Prior to the Dobbs decision repealing Roe v. Wade being announced, the left was warning that ending abortion was only the first step. “Right-wing radicals” would target LGBTQ rights, like gay marriage, and the legality of contraceptives next.

Indeed, Justice Clarence Thomas, writing in support of the majority in Dobbs, indicated that all decisions based on “due process” might be revisited.

Thomas wrote, “In future cases, we should reconsider all of this Court’s substantive due process precedents, including Griswold, Lawrence, and Obergefell.”

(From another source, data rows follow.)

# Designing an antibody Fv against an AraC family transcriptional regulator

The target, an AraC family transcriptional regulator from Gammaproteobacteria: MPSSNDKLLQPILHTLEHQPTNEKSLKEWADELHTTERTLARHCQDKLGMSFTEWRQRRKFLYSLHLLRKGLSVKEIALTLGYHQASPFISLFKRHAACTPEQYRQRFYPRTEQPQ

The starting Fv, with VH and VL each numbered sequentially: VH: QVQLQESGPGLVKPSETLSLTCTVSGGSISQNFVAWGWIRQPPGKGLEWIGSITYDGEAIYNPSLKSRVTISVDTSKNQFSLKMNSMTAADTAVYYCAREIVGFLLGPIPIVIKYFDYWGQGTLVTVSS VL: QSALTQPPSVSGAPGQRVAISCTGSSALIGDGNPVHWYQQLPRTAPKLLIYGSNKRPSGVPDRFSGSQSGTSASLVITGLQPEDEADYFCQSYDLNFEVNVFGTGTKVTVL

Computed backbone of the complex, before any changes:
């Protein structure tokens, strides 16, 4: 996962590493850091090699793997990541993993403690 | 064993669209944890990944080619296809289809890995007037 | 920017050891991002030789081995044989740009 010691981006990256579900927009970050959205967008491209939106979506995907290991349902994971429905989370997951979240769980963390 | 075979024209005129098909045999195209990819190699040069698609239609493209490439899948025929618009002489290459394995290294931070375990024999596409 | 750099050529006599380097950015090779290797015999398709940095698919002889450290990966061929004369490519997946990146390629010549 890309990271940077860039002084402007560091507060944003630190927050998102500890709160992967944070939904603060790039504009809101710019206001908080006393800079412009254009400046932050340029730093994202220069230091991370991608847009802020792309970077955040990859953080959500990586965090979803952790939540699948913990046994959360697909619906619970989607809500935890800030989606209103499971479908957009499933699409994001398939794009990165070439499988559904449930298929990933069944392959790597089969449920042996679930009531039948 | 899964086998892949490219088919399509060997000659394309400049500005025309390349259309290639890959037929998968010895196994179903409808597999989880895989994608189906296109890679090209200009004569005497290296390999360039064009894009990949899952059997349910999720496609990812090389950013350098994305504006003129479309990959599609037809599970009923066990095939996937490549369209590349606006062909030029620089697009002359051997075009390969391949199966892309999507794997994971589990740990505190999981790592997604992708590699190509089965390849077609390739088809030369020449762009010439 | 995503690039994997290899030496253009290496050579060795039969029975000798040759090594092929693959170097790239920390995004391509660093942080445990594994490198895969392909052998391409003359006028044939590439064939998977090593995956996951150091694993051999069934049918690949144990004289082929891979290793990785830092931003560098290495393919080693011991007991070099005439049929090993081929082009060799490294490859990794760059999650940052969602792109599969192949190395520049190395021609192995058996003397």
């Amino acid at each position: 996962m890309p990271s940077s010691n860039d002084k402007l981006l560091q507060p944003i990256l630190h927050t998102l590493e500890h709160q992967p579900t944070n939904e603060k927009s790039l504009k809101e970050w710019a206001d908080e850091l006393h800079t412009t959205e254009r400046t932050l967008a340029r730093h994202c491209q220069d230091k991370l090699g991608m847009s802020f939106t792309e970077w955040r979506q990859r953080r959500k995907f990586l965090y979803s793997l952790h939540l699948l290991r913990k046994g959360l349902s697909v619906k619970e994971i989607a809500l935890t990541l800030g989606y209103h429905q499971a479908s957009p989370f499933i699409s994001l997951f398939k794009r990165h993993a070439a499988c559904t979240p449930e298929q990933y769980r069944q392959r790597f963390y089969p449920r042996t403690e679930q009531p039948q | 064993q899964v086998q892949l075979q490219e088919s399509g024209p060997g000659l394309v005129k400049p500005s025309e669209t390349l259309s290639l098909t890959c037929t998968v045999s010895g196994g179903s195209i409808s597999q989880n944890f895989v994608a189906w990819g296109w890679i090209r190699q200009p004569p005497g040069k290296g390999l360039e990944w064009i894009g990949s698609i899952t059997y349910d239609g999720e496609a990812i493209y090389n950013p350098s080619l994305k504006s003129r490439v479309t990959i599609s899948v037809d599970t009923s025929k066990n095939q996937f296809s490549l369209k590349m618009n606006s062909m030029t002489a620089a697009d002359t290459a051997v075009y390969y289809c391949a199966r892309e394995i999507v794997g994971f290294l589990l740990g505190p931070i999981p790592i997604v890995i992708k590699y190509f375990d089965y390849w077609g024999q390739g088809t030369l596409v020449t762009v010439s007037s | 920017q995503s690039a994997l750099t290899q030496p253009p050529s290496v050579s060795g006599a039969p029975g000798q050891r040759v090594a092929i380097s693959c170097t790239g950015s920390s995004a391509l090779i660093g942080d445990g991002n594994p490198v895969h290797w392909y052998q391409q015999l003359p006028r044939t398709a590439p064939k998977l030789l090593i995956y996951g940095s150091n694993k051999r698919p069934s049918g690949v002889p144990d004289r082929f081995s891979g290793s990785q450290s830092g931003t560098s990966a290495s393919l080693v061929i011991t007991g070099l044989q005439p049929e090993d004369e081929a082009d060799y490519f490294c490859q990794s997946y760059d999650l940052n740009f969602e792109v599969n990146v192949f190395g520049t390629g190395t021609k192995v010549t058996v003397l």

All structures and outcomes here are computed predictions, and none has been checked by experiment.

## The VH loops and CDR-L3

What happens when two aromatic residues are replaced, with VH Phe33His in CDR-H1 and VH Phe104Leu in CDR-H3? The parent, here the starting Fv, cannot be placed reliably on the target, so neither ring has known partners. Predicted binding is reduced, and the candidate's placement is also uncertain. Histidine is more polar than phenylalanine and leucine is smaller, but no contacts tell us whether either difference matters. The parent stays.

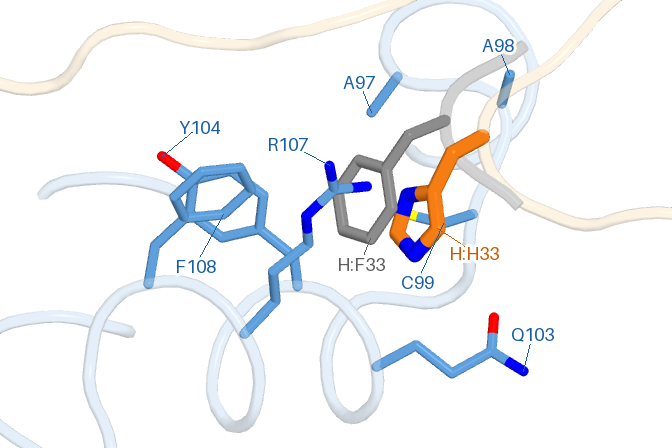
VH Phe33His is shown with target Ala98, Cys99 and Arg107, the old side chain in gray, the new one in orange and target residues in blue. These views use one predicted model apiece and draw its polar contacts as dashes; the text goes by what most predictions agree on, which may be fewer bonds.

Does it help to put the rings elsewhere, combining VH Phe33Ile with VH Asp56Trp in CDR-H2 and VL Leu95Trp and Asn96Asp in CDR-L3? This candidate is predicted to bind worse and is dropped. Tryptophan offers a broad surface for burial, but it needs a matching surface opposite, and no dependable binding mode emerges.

Griswold legalized contraception without any restrictions, Lawrence tossed out laws criminalizing same-sex relationships, while Obergefell recognized a right for gays to marry. Are the left’s nightmares about the end of Roe coming true?

Not hardly.

The Hill:

While Thomas’s comments outline the worst-case scenario for the majority’s liberal critics, it’s unclear whether the other conservative justices are willing to go as far as the court’s most senior member.

Alito stressed in the majority opinion that his reasoning applies only to abortion and rejected any assertions that the rationale in Dobbs could extend to Griswold, Lawrence or Obergefell.

“Nothing in this opinion should be understood to cast doubt on precedents that do not concern abortion,” Alito wrote.

No doubt, there will be some conservative groups who will argue that Dobbs opens the door for the repeal of gay rights, contraceptive laws, and other “due process” cases. But they’re not likely to get very far.

The same reasoning used by Alito to overturn Roe conflicts with other precedents that legalize gay marriage and contraceptives, as he pointed out in his carefully worded opinion.

“We have also explained why that is so: rights regarding contraception and same-sex relationships are inherently different from the right to abortion because the latter (as we have stressed) uniquely involves what Roe and Casey termed ‘potential life.’”

But what about Thomas’s concurring assertion that other due process cases should be examined? As a matter of law, a concurrence carries very little weight. It’s Alito’s majority opinion that all six justices signed off on that matters. Thomas’s opinion is just that — an opinion.

Of course, the liberal justices pointed to Thomas’s concurrence to warn about other rights under threat.

The liberal dissenters used Thomas’ concurrence to go after Alito’s assurances that the court was not putting those precedents at risks by overturning Roe.

“The first problem with the majority’s account comes from JUSTICE THOMAS’s concurrence — which makes clear he is not with the program. In saying that nothing in today’s opinion casts doubt on non-abortion precedents, JUSTICE THOMAS explains, he means only that they are not at issue,” the liberals wrote, as they quoted from Thomas’ concurrence.

Others on the left will almost certainly point to Thomas’s concurring brief rather than Alito’s majority opinion. This battle is in the political arena now and trying to frighten women with scare talk about losing the ability to purchase contraception, or frighten gay people by proclaiming the imminent end lof gay marriage is a political tactic, not reality.